▸ **RECORDS**
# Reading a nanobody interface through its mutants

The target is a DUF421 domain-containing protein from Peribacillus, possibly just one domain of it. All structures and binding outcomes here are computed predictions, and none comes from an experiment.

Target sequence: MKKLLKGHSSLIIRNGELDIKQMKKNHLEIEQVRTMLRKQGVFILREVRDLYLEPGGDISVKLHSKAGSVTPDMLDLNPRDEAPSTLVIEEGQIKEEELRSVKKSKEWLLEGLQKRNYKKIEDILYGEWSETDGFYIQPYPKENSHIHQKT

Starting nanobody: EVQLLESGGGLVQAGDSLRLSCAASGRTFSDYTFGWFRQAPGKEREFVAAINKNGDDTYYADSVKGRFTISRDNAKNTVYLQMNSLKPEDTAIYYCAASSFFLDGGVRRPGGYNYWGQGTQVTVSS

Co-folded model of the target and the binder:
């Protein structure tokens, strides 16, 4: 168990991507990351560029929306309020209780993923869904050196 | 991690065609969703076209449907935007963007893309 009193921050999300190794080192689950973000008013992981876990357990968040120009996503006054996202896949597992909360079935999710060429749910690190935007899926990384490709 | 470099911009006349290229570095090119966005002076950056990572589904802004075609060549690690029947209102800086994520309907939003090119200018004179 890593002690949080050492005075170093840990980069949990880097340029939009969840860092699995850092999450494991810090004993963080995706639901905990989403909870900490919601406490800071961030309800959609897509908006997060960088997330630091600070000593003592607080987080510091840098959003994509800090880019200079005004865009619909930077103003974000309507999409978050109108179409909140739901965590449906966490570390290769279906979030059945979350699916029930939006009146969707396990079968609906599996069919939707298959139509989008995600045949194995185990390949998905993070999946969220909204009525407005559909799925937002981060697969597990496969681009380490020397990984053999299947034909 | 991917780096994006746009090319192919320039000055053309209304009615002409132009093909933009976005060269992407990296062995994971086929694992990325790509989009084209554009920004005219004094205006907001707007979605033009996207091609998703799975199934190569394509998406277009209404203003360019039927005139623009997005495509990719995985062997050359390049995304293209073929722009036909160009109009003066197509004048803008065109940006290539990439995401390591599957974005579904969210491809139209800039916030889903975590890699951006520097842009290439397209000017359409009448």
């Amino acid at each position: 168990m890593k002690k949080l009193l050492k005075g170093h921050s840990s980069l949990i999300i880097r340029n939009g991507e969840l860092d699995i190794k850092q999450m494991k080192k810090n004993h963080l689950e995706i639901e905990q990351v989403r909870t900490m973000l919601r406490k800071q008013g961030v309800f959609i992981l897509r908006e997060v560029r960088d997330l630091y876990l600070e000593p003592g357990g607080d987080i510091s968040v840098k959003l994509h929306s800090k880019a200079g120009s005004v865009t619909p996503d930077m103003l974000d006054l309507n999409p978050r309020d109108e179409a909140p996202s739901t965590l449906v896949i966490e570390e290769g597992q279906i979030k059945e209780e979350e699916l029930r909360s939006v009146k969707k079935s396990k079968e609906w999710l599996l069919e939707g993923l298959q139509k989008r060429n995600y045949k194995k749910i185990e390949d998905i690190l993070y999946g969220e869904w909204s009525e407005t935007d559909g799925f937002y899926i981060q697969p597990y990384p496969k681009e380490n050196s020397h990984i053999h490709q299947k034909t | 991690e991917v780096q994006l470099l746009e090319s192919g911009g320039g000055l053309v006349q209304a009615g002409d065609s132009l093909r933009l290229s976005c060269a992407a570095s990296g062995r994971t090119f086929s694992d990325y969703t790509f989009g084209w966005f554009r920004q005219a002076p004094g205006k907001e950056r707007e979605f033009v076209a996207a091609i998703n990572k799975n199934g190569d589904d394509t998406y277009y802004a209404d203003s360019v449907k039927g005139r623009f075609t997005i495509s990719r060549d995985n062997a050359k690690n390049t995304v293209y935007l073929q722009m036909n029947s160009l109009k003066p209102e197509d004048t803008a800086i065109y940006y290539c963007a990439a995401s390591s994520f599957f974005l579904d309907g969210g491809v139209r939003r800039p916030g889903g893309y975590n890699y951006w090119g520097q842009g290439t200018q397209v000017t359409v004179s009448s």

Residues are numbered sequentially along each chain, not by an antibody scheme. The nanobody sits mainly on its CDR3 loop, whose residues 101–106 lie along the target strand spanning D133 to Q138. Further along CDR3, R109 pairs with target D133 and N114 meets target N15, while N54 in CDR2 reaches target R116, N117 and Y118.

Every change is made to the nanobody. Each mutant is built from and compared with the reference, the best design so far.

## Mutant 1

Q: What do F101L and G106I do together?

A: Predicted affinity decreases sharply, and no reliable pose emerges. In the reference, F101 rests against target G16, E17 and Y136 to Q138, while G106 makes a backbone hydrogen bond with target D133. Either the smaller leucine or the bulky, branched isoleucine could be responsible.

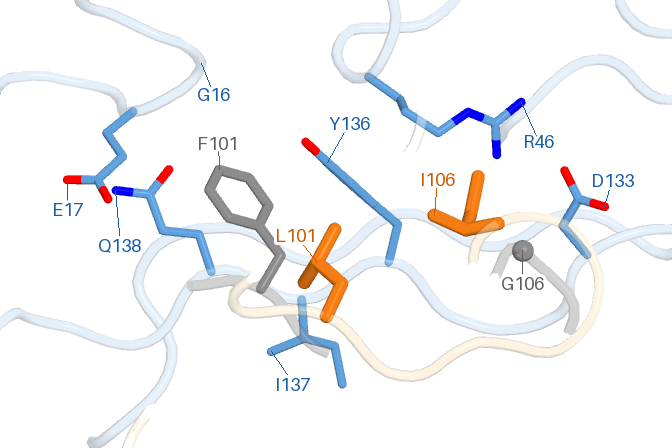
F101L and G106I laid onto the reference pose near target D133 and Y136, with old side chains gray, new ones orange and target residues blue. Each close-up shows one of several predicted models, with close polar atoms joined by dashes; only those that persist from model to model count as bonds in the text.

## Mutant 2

---

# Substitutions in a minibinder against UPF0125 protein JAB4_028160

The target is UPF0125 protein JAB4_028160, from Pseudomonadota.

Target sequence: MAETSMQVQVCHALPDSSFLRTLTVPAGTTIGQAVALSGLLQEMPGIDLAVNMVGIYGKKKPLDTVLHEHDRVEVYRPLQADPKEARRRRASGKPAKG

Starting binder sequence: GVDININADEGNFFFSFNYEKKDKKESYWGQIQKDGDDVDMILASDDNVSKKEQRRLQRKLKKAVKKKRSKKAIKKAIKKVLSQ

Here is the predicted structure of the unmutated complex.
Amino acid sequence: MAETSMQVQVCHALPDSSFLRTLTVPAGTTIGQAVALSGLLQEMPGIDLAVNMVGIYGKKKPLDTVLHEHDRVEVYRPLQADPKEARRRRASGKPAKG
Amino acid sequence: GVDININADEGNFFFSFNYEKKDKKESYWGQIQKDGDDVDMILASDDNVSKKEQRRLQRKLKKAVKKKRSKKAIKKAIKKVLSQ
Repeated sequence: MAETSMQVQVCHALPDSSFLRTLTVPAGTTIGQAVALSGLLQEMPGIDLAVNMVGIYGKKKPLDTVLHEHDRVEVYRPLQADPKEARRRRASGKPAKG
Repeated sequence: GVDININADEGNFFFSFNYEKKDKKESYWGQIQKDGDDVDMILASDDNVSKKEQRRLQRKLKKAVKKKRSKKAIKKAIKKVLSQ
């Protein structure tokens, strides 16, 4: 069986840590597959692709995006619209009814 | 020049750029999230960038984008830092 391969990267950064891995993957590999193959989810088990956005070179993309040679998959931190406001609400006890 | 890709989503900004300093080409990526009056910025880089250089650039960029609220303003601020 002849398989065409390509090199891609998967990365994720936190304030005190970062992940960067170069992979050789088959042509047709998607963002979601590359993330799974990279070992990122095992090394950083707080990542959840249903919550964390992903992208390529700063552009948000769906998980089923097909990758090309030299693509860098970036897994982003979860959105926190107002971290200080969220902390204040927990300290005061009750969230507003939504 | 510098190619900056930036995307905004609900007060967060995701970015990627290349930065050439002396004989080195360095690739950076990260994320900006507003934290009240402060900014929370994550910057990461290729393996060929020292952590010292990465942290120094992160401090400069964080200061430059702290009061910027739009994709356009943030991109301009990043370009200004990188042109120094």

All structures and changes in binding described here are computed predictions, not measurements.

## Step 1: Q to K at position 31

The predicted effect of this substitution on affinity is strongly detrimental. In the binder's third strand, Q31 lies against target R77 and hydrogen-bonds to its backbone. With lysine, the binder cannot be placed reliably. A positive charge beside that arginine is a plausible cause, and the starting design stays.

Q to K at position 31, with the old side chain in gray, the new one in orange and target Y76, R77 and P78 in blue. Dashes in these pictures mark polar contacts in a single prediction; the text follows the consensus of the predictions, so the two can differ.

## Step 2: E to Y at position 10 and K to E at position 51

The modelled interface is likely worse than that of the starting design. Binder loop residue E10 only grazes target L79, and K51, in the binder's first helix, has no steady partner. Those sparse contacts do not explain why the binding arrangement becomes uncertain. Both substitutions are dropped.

...

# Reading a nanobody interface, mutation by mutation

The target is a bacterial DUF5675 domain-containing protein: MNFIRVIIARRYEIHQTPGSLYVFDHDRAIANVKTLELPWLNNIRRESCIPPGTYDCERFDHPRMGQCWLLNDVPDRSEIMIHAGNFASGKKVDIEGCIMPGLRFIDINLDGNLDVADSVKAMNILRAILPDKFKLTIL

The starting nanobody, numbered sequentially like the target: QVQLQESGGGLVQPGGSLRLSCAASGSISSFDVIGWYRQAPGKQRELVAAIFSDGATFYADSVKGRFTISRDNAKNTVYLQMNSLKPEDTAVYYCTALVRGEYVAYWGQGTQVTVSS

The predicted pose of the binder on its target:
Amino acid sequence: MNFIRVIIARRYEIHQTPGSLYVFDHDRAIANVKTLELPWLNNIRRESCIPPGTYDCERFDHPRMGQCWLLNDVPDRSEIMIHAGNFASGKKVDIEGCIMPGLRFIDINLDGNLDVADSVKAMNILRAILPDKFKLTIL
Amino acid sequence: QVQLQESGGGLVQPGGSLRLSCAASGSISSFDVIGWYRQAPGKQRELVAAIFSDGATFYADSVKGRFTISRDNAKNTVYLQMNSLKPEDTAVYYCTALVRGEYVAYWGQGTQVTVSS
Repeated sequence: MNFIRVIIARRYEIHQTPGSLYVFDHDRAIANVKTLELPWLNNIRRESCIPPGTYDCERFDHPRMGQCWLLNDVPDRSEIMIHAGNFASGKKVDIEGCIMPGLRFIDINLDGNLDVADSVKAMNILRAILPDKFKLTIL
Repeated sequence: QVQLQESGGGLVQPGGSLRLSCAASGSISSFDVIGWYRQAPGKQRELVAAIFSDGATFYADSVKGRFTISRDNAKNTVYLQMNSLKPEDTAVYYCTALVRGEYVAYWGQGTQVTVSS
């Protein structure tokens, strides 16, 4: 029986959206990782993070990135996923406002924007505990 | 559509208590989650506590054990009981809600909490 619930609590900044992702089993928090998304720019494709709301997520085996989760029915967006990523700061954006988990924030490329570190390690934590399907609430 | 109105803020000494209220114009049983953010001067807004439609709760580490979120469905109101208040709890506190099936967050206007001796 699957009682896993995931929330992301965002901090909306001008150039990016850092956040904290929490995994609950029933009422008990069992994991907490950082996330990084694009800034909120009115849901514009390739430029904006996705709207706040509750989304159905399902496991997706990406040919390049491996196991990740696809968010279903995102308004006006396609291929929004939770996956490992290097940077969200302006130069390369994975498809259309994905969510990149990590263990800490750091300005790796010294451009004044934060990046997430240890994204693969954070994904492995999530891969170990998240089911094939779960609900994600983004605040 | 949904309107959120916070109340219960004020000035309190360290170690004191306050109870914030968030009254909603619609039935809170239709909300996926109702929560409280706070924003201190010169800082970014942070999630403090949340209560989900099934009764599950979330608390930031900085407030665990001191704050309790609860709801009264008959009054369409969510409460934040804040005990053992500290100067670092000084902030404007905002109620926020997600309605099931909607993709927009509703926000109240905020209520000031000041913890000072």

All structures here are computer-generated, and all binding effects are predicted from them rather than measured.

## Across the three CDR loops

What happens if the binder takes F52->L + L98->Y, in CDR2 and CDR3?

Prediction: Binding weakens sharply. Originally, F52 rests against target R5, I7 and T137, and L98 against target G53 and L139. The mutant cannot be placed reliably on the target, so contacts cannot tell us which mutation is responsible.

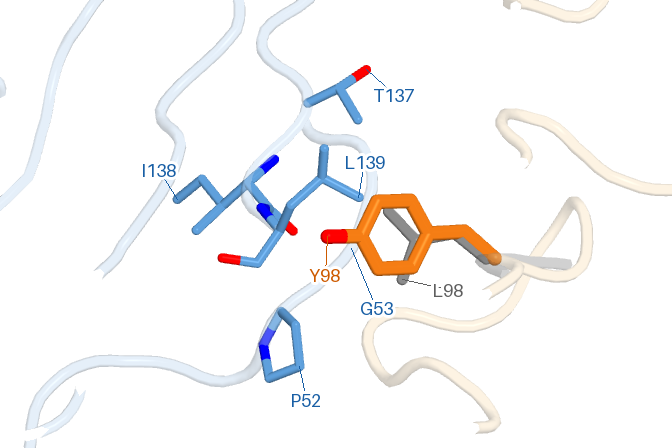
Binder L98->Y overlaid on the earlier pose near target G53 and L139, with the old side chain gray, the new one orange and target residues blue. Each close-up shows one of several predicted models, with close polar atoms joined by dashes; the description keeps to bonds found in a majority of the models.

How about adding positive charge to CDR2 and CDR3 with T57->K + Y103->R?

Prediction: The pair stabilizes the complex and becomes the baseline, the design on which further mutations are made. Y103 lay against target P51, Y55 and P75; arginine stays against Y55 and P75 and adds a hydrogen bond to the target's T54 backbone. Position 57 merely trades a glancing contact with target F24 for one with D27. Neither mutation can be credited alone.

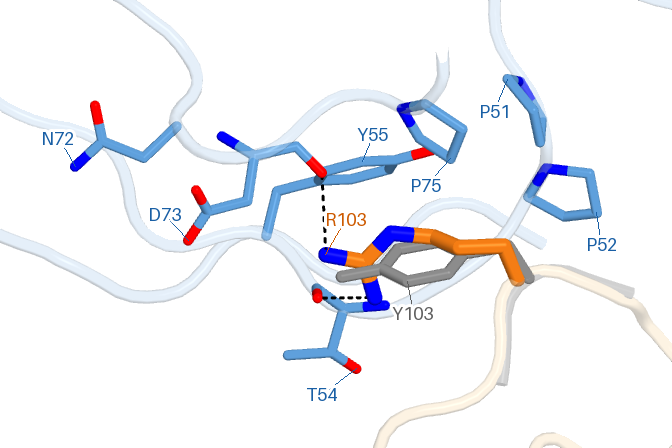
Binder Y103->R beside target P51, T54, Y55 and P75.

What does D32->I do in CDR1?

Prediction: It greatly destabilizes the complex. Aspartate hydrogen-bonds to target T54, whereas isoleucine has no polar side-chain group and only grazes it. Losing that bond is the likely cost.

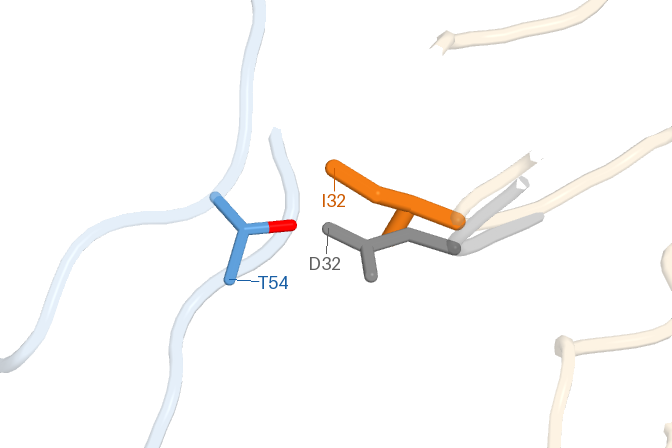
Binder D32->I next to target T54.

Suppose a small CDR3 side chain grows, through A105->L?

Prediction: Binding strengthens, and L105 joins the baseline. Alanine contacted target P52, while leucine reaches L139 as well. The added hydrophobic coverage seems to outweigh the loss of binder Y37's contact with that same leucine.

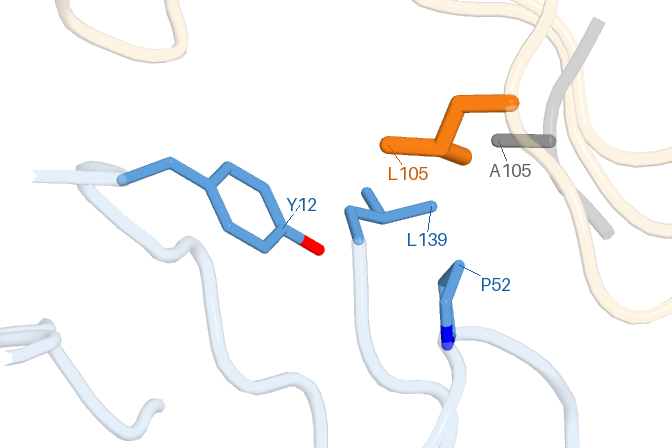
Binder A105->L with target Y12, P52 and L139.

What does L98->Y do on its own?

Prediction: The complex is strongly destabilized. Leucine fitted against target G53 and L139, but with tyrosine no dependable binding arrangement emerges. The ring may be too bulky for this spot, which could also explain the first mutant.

▸ **YOUR TASK**
Output exactly those lines of the data above that run from the line with "Suppose a small" up to and including the line with "Prediction: The complex". No pictures go in.

▸ **SOLUTION FOR THIS EXERCISE**
Suppose a small CDR3 side chain grows, through A105->L?

Prediction: Binding strengthens, and L105 joins the baseline. Alanine contacted target P52, while leucine reaches L139 as well. The added hydrophobic coverage seems to outweigh the loss of binder Y37's contact with that same leucine.

Binder A105->L with target Y12, P52 and L139.

What does L98->Y do on its own?

Prediction: The complex is strongly destabilized. Leucine fitted against target G53 and L139, but with tyrosine no dependable binding arrangement emerges. The ring may be too bulky for this spot, which could also explain the first mutant.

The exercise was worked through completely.